The Belgian Surrealist painter René Magritte has become the latest member of that exclusive club of artists whose work has sold for more than $100 million at auction.
On Tuesday night at Christie’s in Manhattan, a version of Magritte’s famously enigmatic subject, “The Empire of Light,” depicting a deserted nocturnal street below a bright daytime sky, sold for $121.2 million with fees, a record for the artist, in a packed, dark gray-painted salesroom, moodily lit in a suitably Surrealist style.
Certain to sell for at least $95 million, courtesy of a guaranteed bid, the painting inspired a 10-minute duel between two telephone bidders. The price was the highest yet paid for a Surrealist work of art at auction, and made Magritte the 16th artist to break the $100 million threshold, according to data compiled by the French market analyst company Artprice.

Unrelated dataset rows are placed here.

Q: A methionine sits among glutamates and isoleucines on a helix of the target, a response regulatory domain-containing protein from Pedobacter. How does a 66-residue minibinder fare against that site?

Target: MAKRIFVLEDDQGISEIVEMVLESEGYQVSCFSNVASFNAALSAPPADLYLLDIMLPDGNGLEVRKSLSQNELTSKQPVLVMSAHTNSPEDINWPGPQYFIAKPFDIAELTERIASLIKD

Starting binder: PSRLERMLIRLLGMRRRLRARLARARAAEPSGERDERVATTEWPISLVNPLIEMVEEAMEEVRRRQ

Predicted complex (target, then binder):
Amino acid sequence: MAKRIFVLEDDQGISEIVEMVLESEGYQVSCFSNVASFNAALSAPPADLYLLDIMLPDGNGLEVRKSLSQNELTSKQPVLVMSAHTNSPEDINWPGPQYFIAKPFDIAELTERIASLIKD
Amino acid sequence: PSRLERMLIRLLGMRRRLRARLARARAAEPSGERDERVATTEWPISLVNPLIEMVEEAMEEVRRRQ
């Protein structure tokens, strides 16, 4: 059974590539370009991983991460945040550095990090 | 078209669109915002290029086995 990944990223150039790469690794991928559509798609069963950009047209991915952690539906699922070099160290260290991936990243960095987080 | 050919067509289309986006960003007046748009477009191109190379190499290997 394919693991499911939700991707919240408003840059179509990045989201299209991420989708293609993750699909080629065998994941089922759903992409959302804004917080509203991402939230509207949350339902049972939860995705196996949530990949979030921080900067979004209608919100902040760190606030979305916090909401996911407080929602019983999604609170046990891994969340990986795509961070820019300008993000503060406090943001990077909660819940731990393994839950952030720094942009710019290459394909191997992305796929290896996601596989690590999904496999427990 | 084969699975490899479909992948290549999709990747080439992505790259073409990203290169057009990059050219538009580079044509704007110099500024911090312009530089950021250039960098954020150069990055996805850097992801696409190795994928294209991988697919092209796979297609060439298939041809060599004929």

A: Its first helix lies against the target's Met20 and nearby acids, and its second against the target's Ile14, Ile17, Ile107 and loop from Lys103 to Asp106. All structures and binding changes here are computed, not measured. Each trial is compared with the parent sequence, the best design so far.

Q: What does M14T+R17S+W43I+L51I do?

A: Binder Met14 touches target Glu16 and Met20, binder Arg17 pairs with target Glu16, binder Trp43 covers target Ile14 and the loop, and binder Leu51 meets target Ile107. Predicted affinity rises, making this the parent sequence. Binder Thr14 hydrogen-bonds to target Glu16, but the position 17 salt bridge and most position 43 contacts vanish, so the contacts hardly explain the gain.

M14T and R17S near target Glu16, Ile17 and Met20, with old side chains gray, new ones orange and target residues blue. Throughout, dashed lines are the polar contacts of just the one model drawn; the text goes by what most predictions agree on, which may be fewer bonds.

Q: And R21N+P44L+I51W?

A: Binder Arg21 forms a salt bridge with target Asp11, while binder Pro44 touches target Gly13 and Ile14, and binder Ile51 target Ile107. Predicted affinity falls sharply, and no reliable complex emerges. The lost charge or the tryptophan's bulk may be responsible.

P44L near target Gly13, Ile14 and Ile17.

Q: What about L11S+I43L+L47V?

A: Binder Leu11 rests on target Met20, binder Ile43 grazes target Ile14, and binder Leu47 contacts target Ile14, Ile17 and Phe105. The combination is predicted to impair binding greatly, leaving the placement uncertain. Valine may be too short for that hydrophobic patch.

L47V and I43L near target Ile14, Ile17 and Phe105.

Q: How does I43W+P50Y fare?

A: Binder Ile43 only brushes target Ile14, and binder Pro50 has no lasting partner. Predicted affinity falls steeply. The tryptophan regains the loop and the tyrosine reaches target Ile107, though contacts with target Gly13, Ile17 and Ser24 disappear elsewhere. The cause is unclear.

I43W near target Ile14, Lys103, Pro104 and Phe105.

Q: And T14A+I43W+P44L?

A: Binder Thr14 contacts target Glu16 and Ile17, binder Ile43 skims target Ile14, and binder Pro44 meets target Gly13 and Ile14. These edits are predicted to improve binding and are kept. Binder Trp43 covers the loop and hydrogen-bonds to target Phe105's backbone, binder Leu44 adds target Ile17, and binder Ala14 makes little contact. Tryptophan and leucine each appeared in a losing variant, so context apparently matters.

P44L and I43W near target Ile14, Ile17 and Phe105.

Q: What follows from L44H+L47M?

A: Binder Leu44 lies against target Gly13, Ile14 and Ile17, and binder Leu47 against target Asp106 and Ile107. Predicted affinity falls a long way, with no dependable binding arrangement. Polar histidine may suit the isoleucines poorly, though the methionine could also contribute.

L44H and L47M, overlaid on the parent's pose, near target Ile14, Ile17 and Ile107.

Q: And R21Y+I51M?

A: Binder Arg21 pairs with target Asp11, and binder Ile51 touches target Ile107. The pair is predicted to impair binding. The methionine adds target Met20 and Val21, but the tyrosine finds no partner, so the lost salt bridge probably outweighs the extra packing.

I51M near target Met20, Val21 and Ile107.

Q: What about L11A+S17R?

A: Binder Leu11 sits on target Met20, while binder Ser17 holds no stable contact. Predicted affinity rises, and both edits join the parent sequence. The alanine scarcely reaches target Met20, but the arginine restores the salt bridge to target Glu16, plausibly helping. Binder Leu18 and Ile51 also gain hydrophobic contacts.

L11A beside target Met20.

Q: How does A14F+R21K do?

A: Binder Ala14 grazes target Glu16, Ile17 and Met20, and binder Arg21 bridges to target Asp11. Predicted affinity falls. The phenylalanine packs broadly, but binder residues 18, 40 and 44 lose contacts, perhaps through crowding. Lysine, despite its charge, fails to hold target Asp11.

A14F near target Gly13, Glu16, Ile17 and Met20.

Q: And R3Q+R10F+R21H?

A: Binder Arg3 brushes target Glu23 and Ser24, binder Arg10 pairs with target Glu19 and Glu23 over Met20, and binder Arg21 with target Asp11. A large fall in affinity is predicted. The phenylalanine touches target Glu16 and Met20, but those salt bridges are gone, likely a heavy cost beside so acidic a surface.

Fellow nine-figure heavyweights include Leonardo da Vinci, Gustav Klimt, Amedeo Modigliani, Andy Warhol, Jean-Michel Basquiat, Francis Bacon and Pablo Picasso (whose paintings have sold for more than $100 million at no fewer than six auctions). To date, no living artist has achieved this price level at auction.
Painted in 1954 and measuring almost five-feet-high, “The Empire of Light” was the last of 19 works that Christie’s offered from the collection of the socialite, designer and philanthropist Mica Ertegun. It was one of the largest of the 17 versions of this subject that Magritte painted in oil. The best-known is probably the monumental “L’empire des lumières” in the Guggenheim Museum in Venice. Ertegun’s slightly smaller canvas, which she acquired privately in 1968, is the first in the series to include water in the foreground.
“It’s maybe the best,” said Paolo Vedovi, the director of a gallery in Brussels specializing in works by Magritte and other 20th-century artists. “It seems that every big collector now wants a Magritte.”
Vedovi added of the Surrealist’s appeal: “He’s so contemporary. Maybe you get away from this world and bad thinking. You don’t want something that is tough. He is poetic.”
Christie’s sale of the Ertegun collection — along with the 55 big-ticket 20th-century works from other owners that followed — was the art market’s second major test since Donald J. Trump defeated Kamala Harris in the presidential election. The art trade has been in a slump for some two years. Increased stock prices and the prospect of tax cuts for corporations and affluent individuals have raised hopes that wealthy collectors would become more willing to spend their millions at auctions.
On Monday evening at Sotheby’s, bidders had splashed out $216 million with fees on 25 pieces from the collection of the beauty products mogul Sydell L. Miller, who died in March. The works had been estimated to raise some $170 million. A Claude Monet painting of water lilies topped the sale with a price of $65.5 million.
“The election has definitely had an immediate impact on the marketplace,” Brett Gorvy, a founder of the New York-based dealership Lévy Gorvy Dayan, said at the Sotheby’s auction. “The stock market has made people richer. We saw in our gallery the day after the election that deals were done by clients who had hesitated before.”
Gorvy added, “But it could be a honeymoon period.”